TASK INPUTS START

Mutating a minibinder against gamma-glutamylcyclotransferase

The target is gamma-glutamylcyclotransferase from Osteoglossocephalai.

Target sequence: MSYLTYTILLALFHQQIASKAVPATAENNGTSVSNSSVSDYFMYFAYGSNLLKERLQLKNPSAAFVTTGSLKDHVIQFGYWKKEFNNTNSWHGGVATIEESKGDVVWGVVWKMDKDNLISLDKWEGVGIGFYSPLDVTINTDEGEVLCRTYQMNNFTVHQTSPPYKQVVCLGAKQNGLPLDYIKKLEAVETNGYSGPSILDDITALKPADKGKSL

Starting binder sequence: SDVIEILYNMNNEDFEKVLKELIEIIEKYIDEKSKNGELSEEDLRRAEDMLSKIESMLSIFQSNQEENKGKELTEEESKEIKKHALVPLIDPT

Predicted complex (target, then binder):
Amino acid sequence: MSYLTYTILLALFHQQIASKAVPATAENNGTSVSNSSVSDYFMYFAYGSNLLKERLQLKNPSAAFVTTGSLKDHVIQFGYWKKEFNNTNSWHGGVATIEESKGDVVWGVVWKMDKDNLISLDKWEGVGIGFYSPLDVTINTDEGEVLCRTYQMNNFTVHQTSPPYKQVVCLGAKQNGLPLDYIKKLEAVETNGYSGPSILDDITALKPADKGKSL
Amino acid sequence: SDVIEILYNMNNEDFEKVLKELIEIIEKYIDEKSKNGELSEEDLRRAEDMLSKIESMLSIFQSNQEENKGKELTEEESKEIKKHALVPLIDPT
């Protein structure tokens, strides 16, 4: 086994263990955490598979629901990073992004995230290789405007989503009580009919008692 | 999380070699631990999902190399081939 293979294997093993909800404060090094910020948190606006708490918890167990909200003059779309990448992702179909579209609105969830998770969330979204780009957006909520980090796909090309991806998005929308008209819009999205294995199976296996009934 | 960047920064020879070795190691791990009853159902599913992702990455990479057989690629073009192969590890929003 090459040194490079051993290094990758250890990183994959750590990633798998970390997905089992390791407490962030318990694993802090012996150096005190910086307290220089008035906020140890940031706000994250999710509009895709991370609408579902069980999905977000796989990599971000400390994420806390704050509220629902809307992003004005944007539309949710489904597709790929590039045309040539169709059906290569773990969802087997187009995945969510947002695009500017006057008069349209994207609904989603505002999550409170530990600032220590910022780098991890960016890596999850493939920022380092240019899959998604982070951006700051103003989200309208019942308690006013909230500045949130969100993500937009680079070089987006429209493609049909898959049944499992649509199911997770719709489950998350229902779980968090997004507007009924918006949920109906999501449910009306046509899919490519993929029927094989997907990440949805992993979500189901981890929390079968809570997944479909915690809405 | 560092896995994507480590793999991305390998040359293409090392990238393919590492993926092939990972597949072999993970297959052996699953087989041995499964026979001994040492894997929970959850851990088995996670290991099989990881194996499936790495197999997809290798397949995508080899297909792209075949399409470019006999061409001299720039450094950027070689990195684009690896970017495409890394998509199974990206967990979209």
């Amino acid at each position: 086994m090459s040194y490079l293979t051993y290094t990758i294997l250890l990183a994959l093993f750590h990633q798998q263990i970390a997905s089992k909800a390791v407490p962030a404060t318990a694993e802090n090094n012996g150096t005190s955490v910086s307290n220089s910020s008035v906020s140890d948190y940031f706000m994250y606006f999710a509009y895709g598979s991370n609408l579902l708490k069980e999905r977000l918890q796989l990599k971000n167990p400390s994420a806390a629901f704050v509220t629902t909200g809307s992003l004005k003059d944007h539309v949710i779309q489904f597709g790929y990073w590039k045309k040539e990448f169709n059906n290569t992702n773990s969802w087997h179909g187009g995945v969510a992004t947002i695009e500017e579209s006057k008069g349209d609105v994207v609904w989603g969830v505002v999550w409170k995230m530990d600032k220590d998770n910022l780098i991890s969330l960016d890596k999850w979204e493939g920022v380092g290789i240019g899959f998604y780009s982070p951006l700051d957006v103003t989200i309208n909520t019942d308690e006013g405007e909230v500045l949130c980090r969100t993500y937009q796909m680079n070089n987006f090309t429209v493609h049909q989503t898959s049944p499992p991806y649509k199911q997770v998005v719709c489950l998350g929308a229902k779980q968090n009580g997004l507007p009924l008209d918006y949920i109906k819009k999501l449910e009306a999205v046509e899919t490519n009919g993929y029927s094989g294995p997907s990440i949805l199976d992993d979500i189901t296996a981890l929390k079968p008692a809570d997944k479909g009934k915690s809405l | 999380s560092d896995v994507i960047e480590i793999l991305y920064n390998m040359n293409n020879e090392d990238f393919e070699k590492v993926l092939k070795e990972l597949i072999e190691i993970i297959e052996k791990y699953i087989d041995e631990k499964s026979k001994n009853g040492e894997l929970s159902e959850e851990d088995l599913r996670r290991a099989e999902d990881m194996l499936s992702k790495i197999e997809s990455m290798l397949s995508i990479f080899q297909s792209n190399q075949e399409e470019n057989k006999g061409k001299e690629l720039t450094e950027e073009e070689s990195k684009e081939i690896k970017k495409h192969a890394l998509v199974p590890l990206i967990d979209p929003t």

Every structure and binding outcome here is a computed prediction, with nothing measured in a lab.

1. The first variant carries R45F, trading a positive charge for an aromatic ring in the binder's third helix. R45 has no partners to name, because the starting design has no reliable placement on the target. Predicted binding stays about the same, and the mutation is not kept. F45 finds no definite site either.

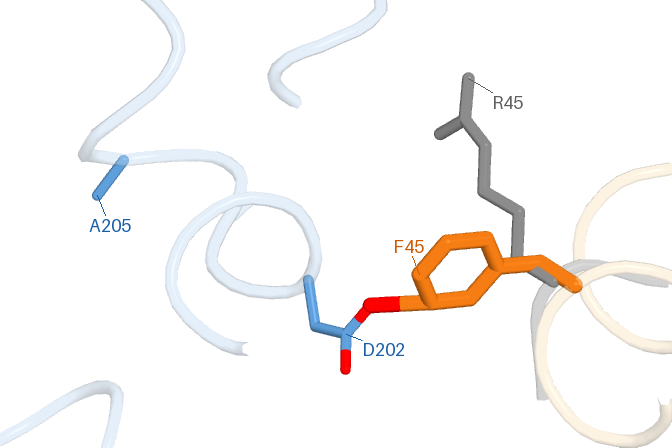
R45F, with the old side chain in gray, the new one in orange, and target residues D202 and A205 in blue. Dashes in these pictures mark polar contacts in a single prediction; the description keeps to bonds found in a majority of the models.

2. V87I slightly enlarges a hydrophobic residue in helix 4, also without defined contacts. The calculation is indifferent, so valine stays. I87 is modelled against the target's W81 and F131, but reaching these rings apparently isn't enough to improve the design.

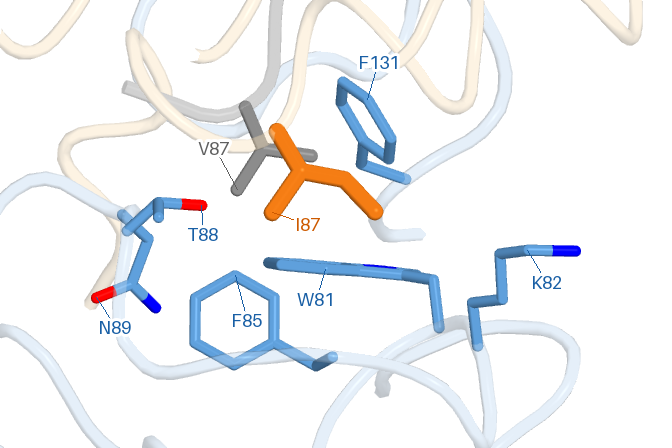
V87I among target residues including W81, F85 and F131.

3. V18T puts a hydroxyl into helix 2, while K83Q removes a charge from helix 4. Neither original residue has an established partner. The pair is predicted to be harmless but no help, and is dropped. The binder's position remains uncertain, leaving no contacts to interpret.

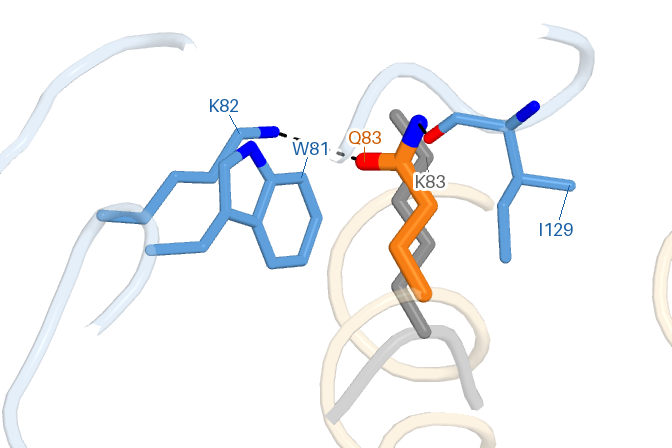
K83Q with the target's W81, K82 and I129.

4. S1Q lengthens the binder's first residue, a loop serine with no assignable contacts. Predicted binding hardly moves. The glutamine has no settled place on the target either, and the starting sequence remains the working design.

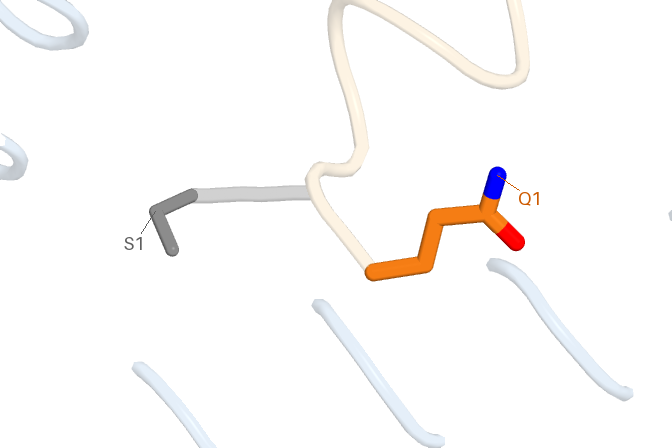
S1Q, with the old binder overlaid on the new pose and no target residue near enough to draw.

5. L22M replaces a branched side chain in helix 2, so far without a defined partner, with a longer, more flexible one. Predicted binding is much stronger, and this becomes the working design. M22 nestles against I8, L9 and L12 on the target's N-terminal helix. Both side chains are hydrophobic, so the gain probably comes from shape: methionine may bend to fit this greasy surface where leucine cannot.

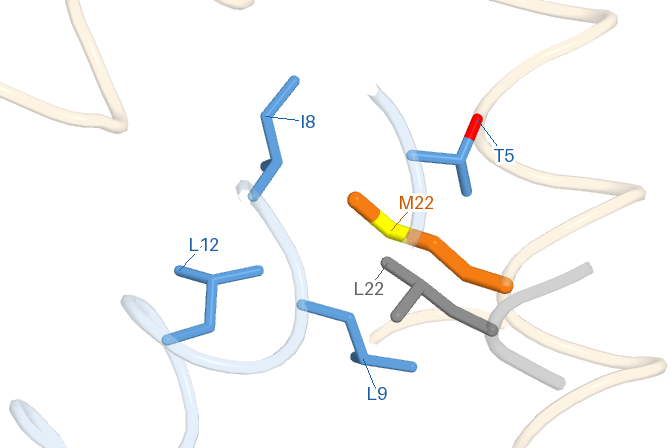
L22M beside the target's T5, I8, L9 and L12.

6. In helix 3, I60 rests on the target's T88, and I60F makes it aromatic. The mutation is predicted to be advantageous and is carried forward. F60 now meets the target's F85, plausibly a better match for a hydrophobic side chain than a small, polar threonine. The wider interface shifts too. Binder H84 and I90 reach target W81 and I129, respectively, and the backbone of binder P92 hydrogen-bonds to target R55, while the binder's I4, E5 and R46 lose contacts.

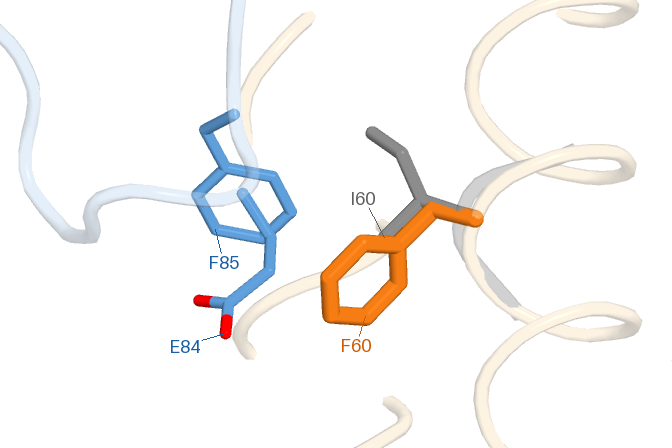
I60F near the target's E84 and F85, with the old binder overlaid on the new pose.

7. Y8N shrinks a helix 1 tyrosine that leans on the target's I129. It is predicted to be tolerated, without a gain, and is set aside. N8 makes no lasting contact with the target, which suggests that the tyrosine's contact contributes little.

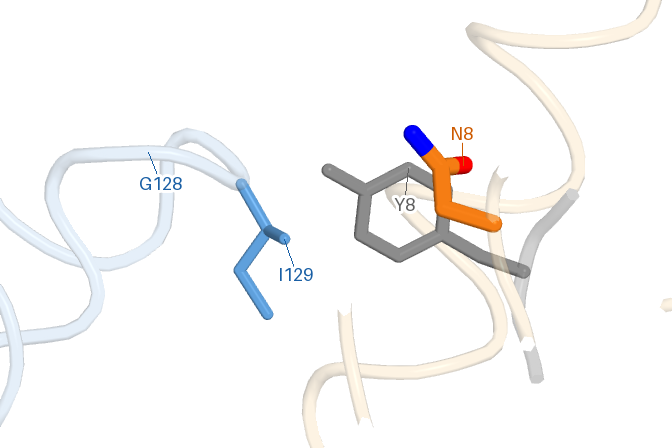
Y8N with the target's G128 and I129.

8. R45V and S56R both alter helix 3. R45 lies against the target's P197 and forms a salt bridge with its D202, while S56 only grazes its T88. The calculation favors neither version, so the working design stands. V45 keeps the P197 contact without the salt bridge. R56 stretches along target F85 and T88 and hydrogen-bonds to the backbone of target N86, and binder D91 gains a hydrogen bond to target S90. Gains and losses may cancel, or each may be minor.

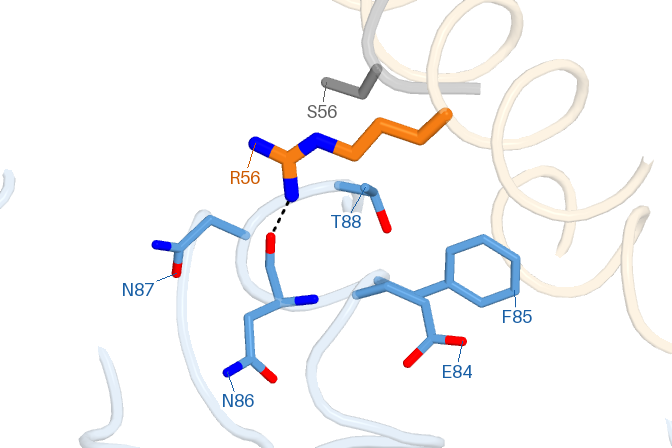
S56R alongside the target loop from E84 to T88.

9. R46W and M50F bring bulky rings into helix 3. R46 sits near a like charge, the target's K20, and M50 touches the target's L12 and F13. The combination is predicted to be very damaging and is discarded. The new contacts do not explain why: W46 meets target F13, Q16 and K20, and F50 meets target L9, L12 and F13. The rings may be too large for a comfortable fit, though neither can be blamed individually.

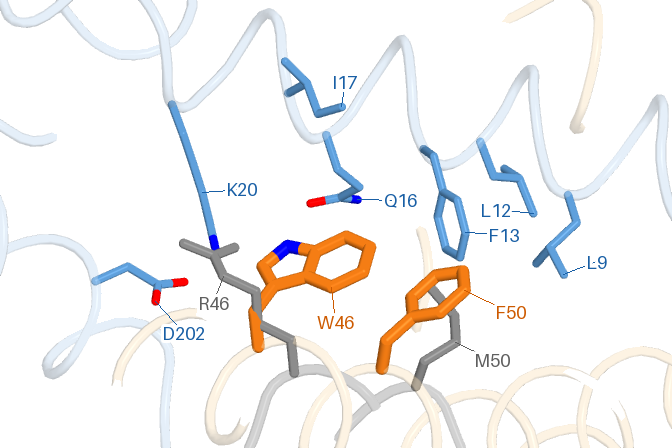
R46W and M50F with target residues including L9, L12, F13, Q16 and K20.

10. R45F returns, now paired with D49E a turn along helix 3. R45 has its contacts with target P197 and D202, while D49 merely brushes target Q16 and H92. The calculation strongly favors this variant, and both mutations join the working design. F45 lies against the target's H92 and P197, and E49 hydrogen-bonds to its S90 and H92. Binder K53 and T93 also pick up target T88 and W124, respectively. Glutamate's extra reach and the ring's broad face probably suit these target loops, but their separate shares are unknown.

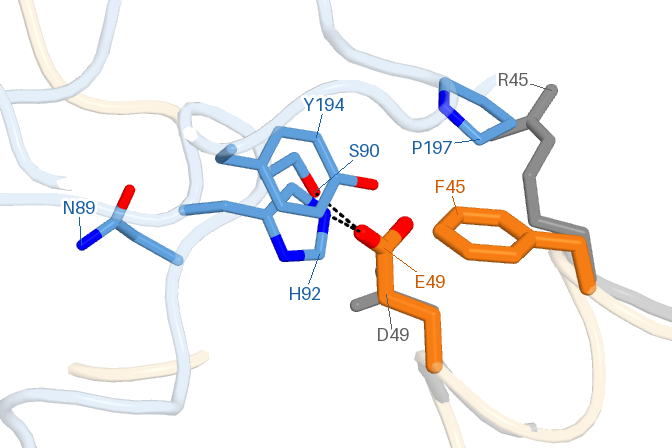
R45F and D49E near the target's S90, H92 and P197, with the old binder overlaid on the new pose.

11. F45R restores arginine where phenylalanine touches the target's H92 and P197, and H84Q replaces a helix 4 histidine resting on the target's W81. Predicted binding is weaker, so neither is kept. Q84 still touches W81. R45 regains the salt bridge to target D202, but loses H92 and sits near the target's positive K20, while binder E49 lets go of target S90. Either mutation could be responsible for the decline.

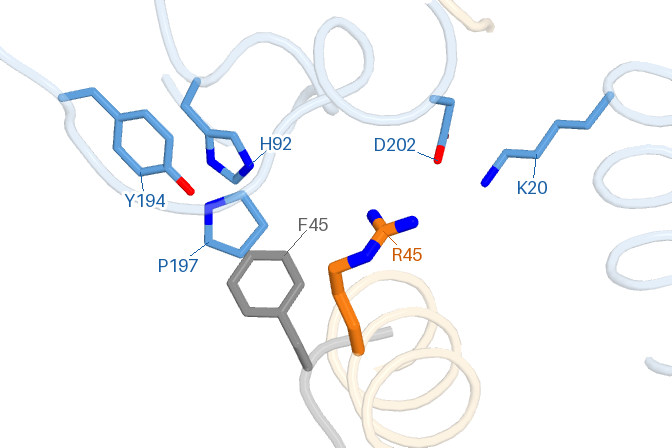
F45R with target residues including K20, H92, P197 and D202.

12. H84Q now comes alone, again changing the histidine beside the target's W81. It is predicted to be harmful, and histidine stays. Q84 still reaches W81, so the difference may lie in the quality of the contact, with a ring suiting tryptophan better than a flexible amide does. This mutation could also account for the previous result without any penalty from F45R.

TASK INPUTS END

> _WORK REQUEST_
How many lines of the records contain the word "including"? Reply with the number and nothing else.

> _RESPONSE BOX_
3